Another positive catalyst comes from Alibaba’s expansion into Southeast Asia. Alibaba’s Lazada continues to underperform Sea’s (SE) Shopee, with Lazada growing at 32% compared to Shopee’s 71%. However, I believe that the region’s fast growing e-commerce industry will remain without a wide moat leader until one competitor builds a dominant fulfillment network, similar to Amazon’s in North America and MercadoLibre’s (MELI) in Latin America. Alibaba’s deep pockets and fulfillment expertise give it a real chance to build the region’s leading fulfillment network. I’m long both Alibaba and Sea and don’t know who will win, but at least in Alibaba’s case it’s diversified enough that it doesn’t need to win in this region to deliver shareholder value.

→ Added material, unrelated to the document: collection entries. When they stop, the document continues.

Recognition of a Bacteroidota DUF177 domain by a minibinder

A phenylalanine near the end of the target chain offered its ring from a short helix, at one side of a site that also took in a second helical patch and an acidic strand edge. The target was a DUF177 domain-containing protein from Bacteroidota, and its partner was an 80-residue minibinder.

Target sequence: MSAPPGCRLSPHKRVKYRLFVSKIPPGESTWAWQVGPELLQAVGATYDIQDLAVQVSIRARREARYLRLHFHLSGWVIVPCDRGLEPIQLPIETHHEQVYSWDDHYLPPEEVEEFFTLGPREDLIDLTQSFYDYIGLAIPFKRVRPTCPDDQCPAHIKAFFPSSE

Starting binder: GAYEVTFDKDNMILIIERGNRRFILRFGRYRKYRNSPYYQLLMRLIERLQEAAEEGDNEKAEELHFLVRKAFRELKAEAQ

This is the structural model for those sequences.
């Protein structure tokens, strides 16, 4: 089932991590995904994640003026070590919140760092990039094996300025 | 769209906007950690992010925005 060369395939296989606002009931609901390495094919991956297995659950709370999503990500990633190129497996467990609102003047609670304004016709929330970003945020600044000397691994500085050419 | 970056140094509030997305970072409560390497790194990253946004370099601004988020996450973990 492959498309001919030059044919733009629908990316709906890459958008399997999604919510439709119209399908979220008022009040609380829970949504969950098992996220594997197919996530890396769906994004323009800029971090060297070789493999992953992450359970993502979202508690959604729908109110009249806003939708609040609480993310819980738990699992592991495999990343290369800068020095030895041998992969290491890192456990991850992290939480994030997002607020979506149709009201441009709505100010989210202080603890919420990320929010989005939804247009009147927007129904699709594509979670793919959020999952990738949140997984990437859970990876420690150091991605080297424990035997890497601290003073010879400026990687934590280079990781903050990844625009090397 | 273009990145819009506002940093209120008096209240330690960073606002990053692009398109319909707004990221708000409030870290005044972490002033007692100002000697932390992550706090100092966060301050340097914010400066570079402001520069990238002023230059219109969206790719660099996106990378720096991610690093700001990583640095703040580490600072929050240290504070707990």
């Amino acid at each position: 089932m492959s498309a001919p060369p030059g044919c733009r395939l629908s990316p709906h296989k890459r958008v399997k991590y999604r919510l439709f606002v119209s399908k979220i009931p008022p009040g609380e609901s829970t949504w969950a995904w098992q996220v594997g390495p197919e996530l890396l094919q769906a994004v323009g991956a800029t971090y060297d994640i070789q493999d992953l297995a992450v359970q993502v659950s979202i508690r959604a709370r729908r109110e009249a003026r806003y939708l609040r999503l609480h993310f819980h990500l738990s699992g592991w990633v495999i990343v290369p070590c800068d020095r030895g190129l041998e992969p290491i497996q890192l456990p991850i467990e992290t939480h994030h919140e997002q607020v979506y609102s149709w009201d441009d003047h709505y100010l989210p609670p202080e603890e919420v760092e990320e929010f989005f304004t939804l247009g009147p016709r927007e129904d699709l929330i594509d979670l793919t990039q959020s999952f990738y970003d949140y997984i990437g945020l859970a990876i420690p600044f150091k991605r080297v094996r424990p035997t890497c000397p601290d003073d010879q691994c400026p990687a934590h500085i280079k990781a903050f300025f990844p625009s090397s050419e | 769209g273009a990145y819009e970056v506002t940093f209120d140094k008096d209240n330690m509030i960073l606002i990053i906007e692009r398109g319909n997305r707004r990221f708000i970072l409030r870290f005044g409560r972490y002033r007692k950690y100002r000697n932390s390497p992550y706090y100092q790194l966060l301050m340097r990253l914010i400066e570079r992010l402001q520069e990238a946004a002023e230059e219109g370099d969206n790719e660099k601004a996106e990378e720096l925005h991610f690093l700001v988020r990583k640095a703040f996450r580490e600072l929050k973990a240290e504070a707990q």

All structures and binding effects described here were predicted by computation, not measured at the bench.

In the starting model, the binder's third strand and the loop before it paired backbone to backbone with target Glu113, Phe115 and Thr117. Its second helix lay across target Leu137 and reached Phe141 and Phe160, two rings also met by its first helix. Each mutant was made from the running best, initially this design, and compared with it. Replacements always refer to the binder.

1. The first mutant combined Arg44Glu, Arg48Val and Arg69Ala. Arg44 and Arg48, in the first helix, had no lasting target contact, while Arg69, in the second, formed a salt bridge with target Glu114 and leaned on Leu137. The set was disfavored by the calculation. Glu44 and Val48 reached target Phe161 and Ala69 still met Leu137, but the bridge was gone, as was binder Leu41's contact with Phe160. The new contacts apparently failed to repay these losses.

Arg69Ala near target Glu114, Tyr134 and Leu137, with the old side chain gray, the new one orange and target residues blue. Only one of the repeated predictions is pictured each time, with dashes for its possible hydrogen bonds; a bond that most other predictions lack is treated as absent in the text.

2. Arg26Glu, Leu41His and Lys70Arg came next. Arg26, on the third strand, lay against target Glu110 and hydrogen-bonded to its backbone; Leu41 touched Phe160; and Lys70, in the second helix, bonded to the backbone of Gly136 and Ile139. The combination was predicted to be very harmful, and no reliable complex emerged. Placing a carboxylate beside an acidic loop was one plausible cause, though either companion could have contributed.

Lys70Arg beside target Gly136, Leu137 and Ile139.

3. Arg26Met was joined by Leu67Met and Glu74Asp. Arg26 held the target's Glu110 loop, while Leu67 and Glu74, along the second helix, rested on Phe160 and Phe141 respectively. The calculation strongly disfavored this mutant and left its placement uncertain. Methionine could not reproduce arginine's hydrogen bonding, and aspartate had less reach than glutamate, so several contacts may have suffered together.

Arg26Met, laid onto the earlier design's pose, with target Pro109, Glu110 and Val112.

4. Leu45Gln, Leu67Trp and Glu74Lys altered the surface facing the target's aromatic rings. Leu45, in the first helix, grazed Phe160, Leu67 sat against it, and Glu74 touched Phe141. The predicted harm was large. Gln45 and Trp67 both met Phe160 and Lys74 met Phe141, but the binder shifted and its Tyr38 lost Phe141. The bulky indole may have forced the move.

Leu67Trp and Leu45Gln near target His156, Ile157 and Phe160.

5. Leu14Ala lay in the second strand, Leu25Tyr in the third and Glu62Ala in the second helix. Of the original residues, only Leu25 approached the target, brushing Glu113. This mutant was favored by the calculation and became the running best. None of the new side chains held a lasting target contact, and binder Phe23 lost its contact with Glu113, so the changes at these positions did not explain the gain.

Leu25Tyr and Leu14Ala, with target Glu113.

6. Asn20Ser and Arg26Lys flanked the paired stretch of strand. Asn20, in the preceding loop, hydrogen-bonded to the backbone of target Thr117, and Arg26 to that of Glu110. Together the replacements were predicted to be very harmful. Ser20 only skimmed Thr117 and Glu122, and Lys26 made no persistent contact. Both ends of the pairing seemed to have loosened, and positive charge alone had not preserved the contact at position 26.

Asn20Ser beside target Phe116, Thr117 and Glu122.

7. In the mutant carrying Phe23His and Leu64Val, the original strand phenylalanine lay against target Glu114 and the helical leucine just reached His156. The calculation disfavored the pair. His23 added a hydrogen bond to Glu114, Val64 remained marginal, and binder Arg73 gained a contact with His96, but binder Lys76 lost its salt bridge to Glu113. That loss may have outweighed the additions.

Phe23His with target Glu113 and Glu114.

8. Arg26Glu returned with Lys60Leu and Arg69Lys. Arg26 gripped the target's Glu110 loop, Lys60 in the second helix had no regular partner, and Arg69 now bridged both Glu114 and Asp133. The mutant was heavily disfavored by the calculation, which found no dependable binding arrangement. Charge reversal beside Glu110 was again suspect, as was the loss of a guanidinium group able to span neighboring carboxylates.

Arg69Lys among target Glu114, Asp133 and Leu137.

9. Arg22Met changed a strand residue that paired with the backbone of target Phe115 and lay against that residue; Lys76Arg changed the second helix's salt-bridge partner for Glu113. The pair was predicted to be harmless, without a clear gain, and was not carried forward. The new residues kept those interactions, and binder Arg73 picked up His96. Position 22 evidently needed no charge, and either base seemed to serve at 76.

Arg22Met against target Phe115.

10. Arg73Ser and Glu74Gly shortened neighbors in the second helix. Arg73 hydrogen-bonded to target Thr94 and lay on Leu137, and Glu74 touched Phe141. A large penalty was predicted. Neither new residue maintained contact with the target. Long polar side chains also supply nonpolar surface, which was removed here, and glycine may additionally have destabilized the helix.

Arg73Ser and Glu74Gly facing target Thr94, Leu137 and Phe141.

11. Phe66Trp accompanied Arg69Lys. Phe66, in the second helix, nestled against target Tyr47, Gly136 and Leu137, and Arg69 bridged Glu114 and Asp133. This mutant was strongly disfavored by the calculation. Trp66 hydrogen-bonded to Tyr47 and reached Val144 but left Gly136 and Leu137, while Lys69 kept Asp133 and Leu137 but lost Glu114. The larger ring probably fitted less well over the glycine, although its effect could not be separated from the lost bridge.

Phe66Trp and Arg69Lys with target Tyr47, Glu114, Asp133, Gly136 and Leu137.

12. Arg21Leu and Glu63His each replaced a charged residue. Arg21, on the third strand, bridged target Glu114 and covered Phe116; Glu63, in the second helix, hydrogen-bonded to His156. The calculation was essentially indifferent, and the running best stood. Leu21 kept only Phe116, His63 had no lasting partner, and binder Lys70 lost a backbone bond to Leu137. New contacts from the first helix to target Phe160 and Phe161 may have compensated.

Perhaps the most important positive catalyst recently was the news in April that Beijing is planning to “end its regulatory storm over big tech and give the sector a bigger role in boosting its slowing economy.” Although the news was reported by Alibaba-owned South China Morning Post and it’s difficult to trust statements made by the government, so far it appears that the article was accurate. There haven’t been any major negative developments from the CCP impacting Alibaba since then; there have even been rumors that Ant Group’s IPO will happen after all and Chinese regulators loosened their stance on video games. The reality is that in an increasingly digital economy, China will not achieve its growth targets without its big tech companies leading the way, and the CCP is smart enough to recognize this.

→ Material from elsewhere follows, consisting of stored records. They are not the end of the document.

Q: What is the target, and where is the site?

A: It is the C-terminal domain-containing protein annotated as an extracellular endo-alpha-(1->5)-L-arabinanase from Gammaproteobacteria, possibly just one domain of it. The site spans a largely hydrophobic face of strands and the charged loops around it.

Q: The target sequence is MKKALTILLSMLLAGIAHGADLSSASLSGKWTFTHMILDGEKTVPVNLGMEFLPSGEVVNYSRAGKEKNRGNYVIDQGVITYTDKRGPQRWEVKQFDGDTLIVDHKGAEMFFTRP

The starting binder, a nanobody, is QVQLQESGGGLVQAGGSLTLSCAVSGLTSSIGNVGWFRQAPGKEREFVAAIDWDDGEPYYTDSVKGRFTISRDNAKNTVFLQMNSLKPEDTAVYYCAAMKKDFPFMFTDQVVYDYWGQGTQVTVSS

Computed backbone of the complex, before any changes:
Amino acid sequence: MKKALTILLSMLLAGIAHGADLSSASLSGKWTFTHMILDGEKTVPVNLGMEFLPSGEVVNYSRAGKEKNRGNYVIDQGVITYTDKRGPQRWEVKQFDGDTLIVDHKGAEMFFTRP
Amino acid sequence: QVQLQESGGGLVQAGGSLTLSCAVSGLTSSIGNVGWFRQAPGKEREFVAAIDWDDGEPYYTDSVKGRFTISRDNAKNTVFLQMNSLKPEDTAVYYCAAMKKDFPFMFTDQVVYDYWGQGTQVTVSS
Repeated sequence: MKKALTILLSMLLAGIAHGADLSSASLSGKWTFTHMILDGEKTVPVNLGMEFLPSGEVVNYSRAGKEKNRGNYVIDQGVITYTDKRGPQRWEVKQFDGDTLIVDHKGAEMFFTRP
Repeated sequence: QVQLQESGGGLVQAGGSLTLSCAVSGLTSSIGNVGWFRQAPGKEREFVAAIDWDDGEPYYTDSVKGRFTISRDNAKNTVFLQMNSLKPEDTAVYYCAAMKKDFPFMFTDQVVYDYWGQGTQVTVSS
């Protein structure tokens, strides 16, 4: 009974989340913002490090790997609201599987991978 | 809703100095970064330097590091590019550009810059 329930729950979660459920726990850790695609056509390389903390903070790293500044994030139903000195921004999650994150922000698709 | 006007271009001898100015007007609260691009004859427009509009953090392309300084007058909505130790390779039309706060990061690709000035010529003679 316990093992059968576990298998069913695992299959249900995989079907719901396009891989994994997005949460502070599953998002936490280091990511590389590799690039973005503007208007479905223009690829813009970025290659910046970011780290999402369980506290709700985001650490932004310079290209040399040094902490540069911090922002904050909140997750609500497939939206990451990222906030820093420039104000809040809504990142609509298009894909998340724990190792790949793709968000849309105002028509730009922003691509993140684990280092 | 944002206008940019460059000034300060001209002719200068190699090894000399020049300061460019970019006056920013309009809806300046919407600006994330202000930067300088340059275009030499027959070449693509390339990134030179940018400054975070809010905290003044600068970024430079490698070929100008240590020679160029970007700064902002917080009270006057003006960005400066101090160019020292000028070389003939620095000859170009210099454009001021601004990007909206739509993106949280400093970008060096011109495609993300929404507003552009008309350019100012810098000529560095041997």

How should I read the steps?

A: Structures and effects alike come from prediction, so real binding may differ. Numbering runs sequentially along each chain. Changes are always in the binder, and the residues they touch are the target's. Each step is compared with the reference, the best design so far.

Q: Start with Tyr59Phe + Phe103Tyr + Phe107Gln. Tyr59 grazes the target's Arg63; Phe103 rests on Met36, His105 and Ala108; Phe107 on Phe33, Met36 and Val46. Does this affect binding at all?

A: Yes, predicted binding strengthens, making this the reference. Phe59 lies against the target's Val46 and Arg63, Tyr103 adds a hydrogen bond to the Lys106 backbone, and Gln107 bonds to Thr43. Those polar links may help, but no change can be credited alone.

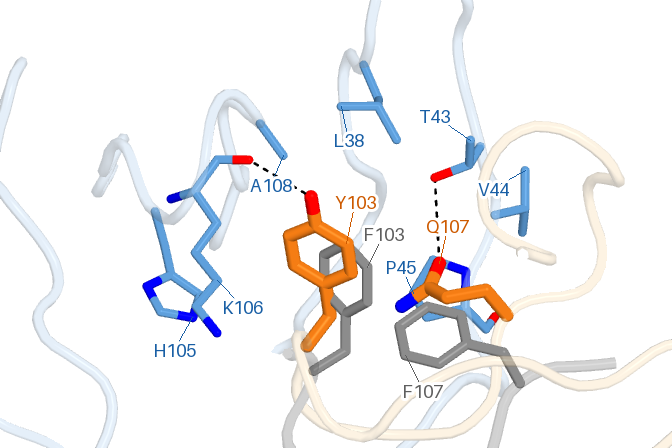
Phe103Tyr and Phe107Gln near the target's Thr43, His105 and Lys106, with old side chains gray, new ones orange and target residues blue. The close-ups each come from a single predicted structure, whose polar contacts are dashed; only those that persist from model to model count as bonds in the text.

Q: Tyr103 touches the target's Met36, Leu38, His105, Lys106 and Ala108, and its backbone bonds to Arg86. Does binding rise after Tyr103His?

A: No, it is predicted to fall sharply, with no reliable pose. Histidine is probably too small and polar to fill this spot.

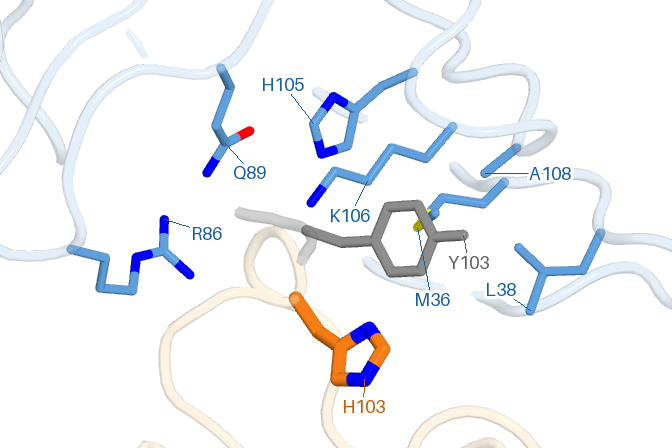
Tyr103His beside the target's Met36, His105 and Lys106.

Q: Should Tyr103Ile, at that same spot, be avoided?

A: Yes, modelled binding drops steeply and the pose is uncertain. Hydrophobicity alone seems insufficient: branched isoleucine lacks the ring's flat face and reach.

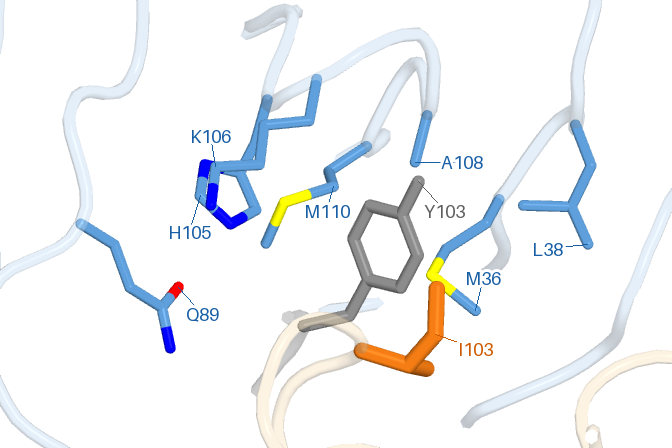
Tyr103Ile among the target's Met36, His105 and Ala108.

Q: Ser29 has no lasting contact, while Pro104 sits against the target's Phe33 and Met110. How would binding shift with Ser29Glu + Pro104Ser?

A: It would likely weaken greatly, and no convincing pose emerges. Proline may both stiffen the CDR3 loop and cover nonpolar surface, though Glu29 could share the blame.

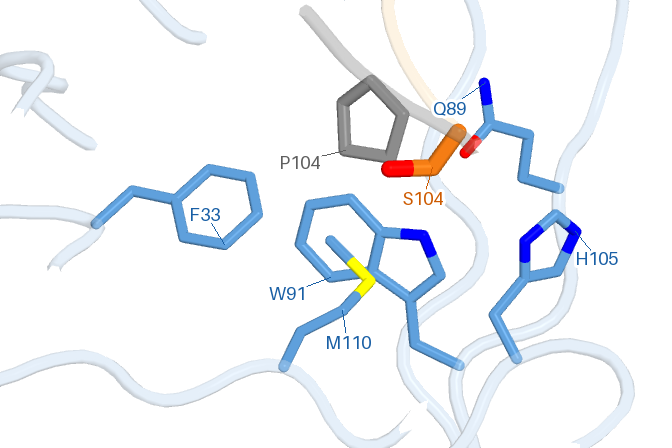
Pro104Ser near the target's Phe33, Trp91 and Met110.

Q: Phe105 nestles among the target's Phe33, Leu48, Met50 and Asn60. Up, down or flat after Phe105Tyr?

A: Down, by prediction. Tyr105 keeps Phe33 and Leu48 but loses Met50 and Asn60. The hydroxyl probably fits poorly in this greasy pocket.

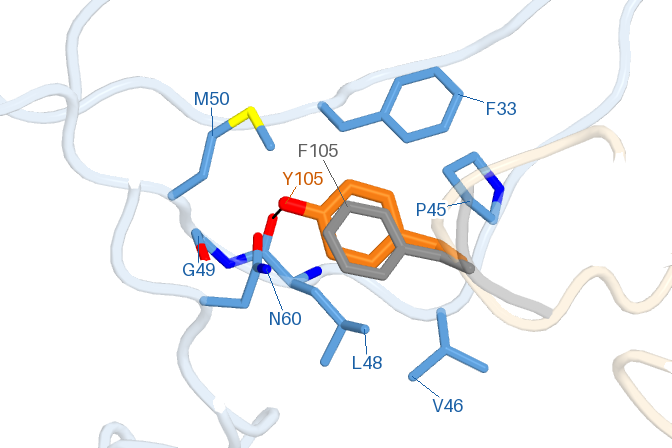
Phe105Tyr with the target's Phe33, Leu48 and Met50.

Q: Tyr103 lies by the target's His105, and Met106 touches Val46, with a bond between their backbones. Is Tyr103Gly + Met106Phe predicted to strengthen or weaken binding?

When this news was reported in April, I shared it with members of my marketplace service Tech Investing Edge and noted that the news could mark the bottom for Chinese stocks. Since then, Alibaba is up 19% even as U.S. equities have continued to sell off. Many investors have been burned trying to call a bottom on Alibaba and in the end I probably will be too, but for those who can hold for years, timing the exact bottom doesn’t matter.

I based my bottom call less on the news itself and more on a trend of relative strength in Chinese equities compared to U.S. equities. Although the current sentiment is that China is un-investable and its stocks will decline forever, had investors bought Alibaba at the start of the year instead of the S&P 500 they would be down 4% instead of 20%. Even when the aforementioned news came out in April, all of China’s big tech companies were already outperforming the Nasdaq year-to-date.

As I mentioned to members of my service at the time, if global equities had traded flat year to date instead of selling off, Chinese tech stocks would probably be up double digits and sentiment on them might be very different. If Chinese equities continue to outperform U.S. equities in the coming months and the CCP stays quiet, it’s inevitable that more investors will become interested in Alibaba again.

Conclusion

Alibaba is far from a perfect company, and their execution lately has been mediocre. They’ve gotten no help from their government either. However, their leading market position hasn’t changed, and there are many examples indicating that commerce and cloud leaders usually make good long term investments. Alibaba’s forward P/E today is quite cheap, and while it’s not guaranteed that the company will deliver on analysts’ forward EPS projections, the stock has a lot of upside if they can.